El material que hasta ayer terminaba en un vertedero se convierte, en este sistema, en el elemento de mayor valor añadido de la construcción.

¿Por qué este proyecto es relevante para el sur argentino y el resto del mundo?

Para la Cooperativa Lanera Trelew, el proyecto es también una forma de recuperar mercado para una materia prima que perdió valor frente a las fibras sintéticas. Si la demanda de lana para construcción crece, la lana de baja calidad (que hoy ni siquiera justifica el coste del esquilado) pasa a tener precio. Eso frenaría el abandono de explotaciones ovinas en toda la región.
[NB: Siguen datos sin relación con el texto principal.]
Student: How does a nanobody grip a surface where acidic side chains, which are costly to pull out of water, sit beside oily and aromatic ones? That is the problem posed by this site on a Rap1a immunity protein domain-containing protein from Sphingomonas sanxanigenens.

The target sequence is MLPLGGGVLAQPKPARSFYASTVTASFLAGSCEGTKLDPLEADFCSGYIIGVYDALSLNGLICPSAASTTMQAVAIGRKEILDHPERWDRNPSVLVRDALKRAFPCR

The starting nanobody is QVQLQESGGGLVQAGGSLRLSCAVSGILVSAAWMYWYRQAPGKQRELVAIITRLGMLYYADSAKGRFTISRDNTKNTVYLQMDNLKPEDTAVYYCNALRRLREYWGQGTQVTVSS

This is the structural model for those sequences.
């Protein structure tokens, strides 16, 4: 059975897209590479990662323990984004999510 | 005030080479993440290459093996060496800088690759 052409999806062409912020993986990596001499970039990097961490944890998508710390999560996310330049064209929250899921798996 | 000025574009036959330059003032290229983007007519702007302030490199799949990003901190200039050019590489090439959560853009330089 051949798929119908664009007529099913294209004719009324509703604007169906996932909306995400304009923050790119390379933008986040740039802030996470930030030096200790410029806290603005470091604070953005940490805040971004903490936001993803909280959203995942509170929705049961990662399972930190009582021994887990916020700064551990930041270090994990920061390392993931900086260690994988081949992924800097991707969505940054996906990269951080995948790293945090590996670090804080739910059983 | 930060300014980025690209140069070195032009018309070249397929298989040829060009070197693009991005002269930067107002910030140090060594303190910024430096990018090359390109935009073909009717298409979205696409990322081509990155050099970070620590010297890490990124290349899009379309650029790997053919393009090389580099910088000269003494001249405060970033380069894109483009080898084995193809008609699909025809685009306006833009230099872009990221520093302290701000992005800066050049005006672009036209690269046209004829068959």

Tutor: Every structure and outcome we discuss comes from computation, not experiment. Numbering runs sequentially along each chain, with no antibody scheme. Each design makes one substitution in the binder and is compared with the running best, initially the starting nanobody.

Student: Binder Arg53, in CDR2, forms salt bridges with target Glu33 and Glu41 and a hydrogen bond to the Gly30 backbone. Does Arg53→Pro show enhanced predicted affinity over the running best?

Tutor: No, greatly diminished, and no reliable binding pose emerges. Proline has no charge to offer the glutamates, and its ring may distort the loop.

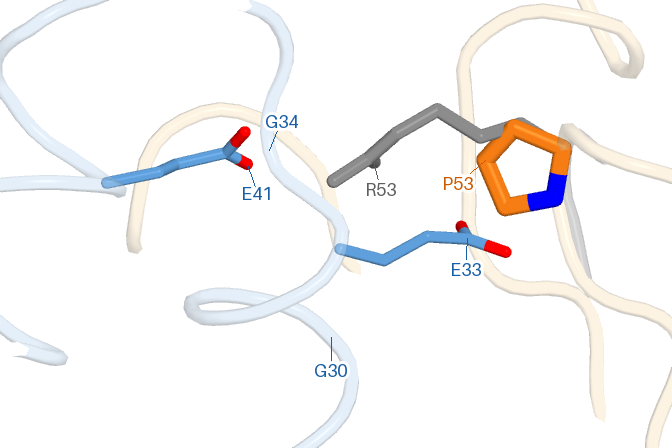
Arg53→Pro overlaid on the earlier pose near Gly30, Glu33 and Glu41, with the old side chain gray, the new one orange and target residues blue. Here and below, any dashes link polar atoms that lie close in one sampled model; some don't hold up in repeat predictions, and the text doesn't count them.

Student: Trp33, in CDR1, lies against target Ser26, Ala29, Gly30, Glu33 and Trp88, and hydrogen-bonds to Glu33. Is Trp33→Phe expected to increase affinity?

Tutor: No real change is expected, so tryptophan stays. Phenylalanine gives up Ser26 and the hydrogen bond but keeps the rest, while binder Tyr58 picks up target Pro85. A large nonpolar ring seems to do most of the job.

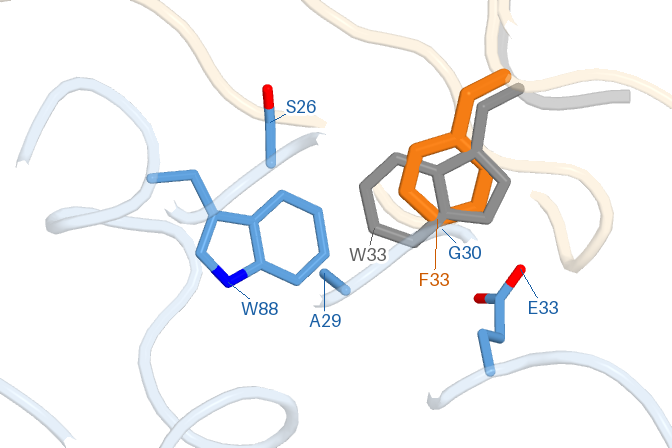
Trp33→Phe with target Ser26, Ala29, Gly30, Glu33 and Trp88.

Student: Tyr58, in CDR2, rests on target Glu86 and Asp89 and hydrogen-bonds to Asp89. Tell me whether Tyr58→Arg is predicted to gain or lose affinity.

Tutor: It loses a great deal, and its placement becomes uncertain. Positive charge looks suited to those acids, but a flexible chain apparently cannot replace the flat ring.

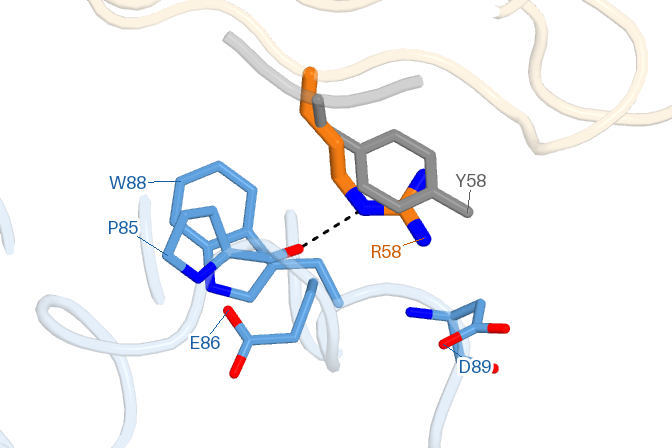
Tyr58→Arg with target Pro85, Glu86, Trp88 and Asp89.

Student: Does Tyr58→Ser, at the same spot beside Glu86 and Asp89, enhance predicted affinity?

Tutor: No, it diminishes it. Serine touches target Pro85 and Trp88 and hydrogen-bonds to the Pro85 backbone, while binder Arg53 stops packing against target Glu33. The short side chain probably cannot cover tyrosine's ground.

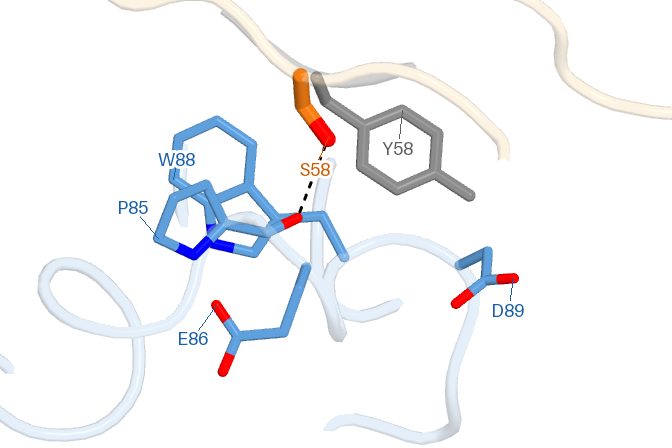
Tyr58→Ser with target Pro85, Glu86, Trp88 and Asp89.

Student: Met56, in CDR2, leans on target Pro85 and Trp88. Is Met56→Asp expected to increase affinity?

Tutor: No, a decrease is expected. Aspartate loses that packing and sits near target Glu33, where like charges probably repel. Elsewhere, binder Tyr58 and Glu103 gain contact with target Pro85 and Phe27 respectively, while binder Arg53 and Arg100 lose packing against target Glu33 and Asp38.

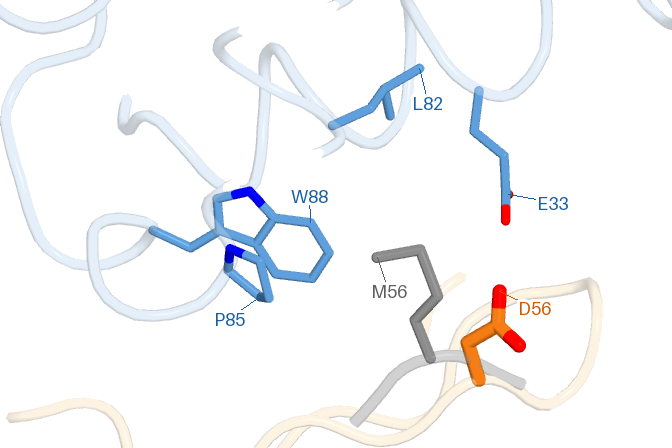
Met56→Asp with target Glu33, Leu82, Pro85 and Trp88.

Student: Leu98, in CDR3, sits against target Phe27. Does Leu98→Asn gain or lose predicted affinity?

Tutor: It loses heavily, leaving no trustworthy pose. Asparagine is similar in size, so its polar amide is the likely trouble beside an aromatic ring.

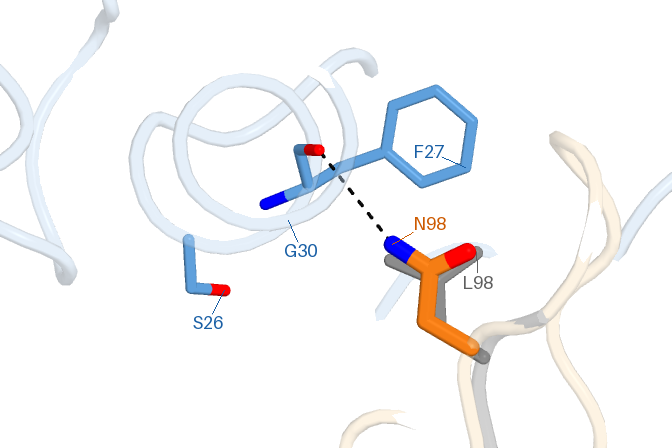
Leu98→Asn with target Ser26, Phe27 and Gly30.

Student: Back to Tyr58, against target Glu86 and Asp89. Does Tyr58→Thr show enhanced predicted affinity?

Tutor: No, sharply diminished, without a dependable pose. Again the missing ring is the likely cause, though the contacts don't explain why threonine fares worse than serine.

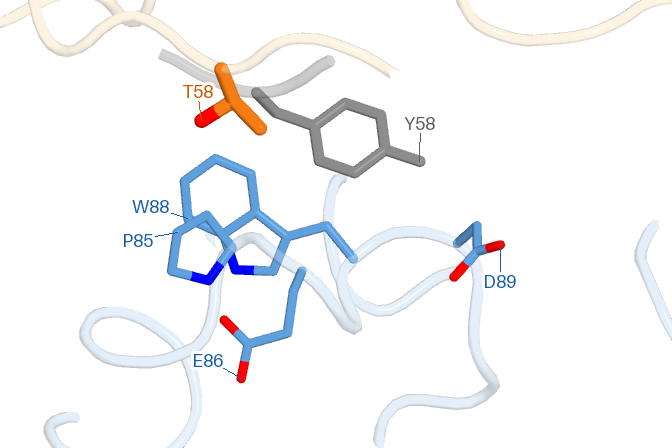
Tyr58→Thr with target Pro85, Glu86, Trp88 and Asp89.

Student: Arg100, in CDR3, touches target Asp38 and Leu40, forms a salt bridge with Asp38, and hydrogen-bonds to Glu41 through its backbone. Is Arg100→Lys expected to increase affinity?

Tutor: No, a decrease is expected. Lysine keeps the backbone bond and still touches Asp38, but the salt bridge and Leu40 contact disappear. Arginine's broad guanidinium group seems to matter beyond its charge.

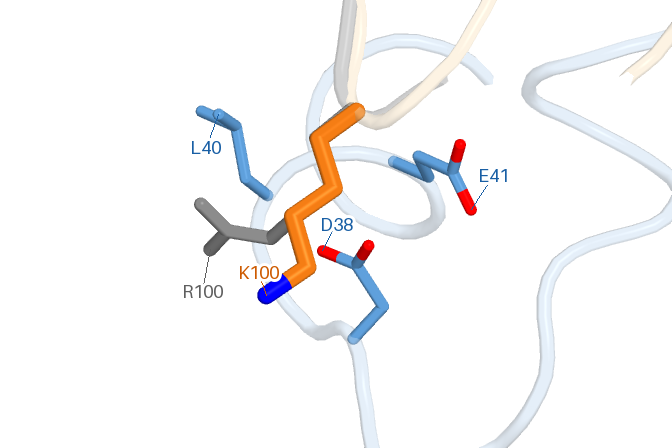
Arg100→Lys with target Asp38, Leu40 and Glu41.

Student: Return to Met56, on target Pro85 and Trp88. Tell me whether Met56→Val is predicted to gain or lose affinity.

El intendente de Trelew, Gerardo Merino, destacó que el proyecto «genera empleo y no se queda solamente con un peinado y un lavado, sino que le busca una vuelta».

La ministra de Producción de Chubut, Laura Mirantes, subrayó el valor de trabajar con «productos regionales» a los que se otorga «valor agregado». Alumnos de la Escuela Agrotécnica Benito Owen de Gaiman realizaron pasantías aprendiendo la técnica, y en el Valle de Ñirehuao el sistema ya se aplicó en cinco viviendas nuevas y diez mejoras térmicas.

La idea nació de una necesidad personal. Detrás estuvieron los arquitectos María de los Ángeles Lobos y Andrés Villouta, que buscaban aislamiento para su propia casa en Aysén y, durante un posgrado en España en 2014, descubrieron viviendas en los Pirineos completamente aisladas con lana de oveja. Dicho esto, queda claro que no es un planteo reducido a Argentina.

Así, lo que empezó como una búsqueda doméstica es hoy un sistema constructivo binacional con financiación del Fondo de Innovación Agraria y de CORFO.